Revisi undang-undang pemilu juga mendapatkan dorongan dari berbagai kalangan seperti masyarakat sipil dan akademisi untuk menjadikan rekrutmen calon legislatif berbasis merit, bukan finansial dan patronase. Selain itu, pembahasan revisi undang-undang juga memperhatikan poin strategis seperti akuntabilitas pembiayaan politik, transparansi kampanye, kewajiban penyampaian program berbasis daerah, dan penataan ulang alokasi kursi DPR melalui pendekatan equal population.
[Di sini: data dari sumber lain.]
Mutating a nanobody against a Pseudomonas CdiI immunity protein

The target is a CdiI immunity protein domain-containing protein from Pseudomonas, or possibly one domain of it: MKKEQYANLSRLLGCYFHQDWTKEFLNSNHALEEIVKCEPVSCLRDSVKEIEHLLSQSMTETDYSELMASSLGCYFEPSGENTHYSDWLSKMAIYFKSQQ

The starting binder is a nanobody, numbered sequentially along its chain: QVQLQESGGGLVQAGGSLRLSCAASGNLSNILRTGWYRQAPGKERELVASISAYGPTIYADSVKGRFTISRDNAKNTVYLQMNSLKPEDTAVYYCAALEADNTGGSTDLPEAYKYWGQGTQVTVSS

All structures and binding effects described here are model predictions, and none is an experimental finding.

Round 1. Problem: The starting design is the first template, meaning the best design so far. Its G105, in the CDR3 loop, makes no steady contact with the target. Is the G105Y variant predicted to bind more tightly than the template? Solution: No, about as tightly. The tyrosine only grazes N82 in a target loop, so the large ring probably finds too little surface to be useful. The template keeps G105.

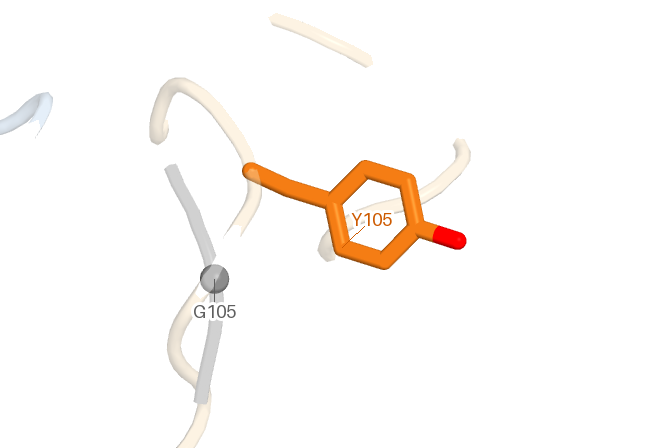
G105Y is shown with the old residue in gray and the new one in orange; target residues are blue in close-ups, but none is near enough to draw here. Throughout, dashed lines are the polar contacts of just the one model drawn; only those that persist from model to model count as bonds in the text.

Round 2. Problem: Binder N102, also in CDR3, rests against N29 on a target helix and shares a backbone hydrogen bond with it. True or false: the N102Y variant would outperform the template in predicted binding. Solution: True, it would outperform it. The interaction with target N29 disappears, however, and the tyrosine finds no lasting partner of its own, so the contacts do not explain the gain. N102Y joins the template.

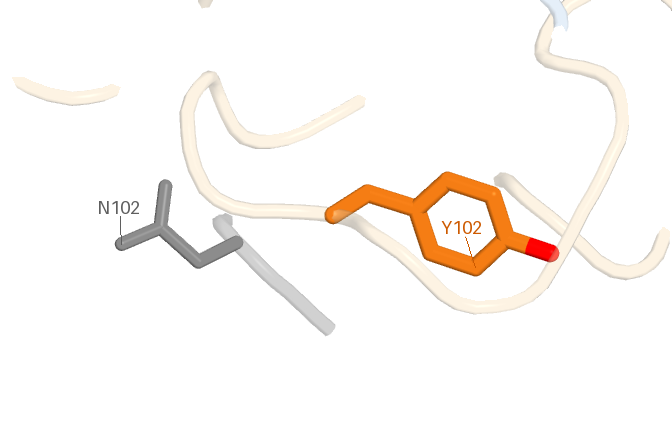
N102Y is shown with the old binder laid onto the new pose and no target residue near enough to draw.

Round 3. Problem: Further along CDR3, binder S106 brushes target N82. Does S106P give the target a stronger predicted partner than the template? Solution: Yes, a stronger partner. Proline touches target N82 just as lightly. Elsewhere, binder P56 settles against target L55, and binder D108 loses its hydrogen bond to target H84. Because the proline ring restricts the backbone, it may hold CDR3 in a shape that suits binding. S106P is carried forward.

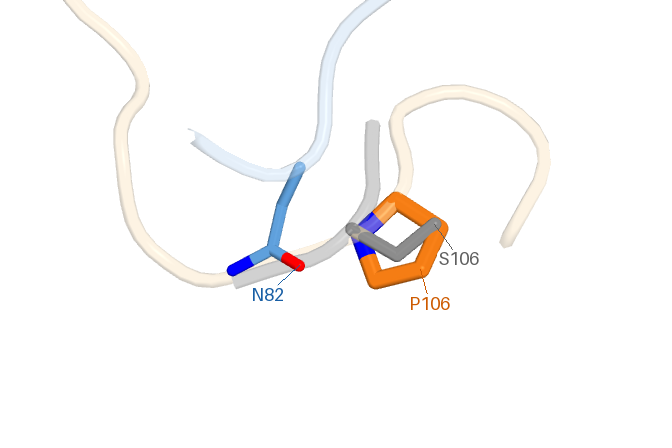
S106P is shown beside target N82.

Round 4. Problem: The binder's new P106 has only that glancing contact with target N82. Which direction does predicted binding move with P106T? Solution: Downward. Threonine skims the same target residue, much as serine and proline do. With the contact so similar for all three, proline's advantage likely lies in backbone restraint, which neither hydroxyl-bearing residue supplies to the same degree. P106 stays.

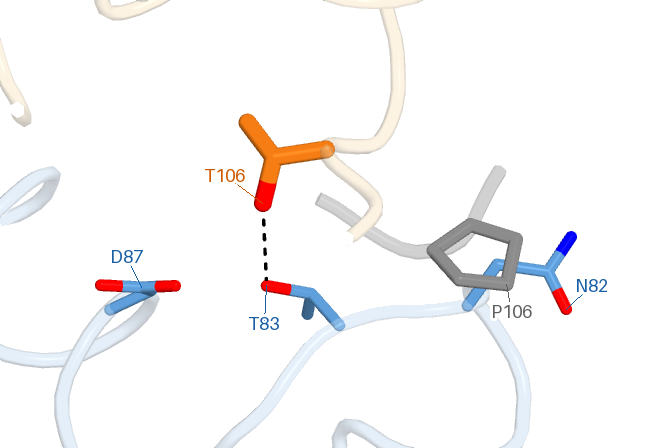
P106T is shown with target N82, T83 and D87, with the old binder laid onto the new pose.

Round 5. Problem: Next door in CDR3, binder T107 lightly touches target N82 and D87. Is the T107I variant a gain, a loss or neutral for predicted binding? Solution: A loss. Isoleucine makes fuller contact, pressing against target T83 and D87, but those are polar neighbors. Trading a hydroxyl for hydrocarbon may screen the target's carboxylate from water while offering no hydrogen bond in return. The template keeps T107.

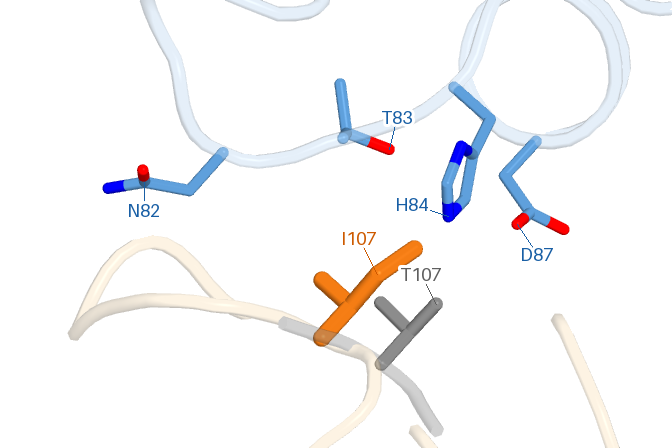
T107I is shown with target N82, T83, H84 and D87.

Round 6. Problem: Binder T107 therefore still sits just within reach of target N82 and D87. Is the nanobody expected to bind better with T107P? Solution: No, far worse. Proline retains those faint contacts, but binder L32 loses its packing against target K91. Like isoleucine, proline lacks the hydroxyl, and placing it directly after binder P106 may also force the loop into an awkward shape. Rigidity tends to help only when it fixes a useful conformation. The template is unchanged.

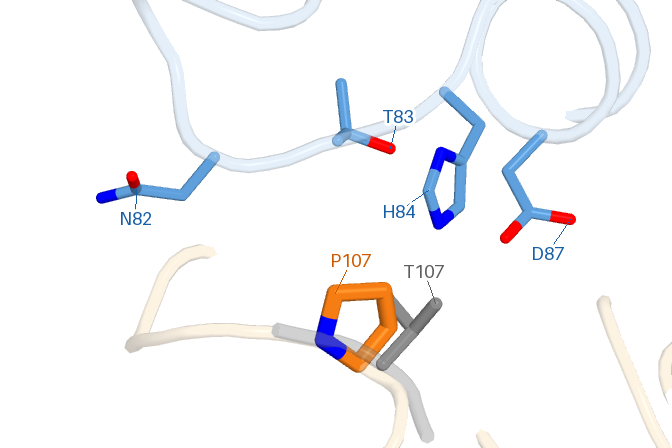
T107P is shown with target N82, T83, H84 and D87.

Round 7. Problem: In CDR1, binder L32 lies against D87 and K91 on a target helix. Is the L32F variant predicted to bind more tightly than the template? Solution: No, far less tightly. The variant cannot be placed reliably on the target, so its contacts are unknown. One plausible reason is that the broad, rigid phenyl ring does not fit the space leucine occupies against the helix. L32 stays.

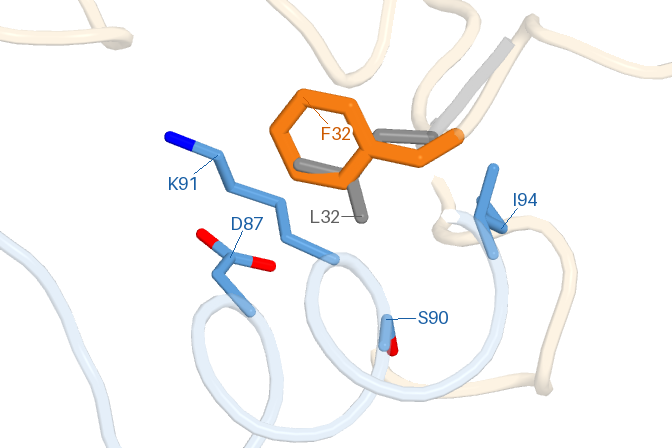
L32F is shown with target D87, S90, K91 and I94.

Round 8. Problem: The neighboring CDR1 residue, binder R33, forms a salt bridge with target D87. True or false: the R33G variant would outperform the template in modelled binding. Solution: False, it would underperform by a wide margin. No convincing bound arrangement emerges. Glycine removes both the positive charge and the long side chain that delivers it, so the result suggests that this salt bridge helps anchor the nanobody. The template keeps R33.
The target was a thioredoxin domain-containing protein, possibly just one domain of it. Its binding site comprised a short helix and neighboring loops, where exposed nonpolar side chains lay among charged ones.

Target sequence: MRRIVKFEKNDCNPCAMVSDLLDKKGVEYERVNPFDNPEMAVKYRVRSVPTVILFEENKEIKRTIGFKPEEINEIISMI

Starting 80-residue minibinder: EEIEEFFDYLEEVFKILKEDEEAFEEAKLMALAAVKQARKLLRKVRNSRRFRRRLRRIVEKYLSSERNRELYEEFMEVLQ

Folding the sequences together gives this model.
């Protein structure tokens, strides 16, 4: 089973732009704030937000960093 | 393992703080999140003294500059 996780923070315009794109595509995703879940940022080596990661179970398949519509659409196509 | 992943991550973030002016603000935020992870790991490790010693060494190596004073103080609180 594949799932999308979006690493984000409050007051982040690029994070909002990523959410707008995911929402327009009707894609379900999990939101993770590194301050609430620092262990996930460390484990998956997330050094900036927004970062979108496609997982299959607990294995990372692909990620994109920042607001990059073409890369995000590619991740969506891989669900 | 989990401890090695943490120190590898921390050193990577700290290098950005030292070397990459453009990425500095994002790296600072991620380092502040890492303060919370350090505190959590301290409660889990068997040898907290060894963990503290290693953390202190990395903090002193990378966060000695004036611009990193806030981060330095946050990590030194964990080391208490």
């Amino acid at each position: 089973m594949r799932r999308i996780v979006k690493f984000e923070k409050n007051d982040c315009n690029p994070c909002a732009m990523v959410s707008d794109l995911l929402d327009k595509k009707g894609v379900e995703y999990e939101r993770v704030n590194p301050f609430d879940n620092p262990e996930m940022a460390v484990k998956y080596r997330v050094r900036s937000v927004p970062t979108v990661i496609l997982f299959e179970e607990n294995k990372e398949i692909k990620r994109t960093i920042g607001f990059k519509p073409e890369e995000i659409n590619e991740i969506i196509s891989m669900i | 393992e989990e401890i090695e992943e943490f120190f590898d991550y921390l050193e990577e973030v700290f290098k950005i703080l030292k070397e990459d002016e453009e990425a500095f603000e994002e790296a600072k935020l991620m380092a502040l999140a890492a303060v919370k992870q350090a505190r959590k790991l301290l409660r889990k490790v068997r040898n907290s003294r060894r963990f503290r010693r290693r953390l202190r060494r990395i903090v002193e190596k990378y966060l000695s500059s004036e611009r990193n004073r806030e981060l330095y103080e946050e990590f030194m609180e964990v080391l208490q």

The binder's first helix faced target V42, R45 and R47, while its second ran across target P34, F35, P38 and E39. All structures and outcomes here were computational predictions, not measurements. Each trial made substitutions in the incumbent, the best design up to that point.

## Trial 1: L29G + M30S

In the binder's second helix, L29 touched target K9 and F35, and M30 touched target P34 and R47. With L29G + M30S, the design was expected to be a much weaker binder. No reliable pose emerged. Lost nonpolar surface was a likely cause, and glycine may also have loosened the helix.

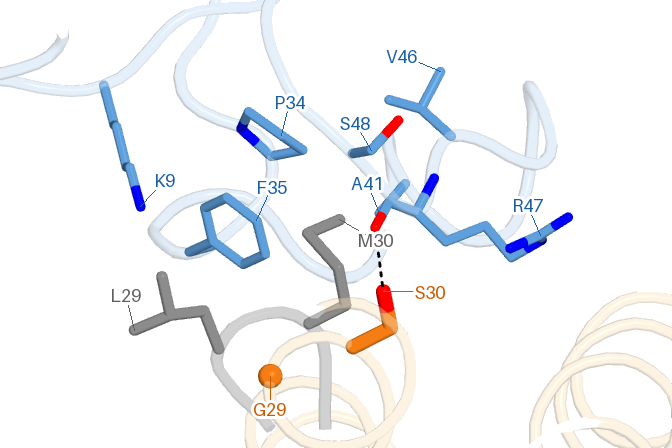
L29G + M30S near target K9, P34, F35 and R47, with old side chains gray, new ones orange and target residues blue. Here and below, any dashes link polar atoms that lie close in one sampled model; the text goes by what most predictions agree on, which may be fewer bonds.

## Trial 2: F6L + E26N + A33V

Aus juga menyampaikan bahwa tahap rekrutmen penyelenggara pemilu dijadwalkan dimulai pada bulan Juli hingga Agustus tahun ini. Komisi II DPR RI, yang menangani pemerintahan, pertanahan, dan kepemiluan, bekerja sama dengan berbagai lembaga strategis seperti Kementerian Dalam Negeri, BNPB, BKN, Ditjen Dukcapil, KPU, Bawaslu, DKPP, Kementerian ATR/BPN, dan Ombudsman RI.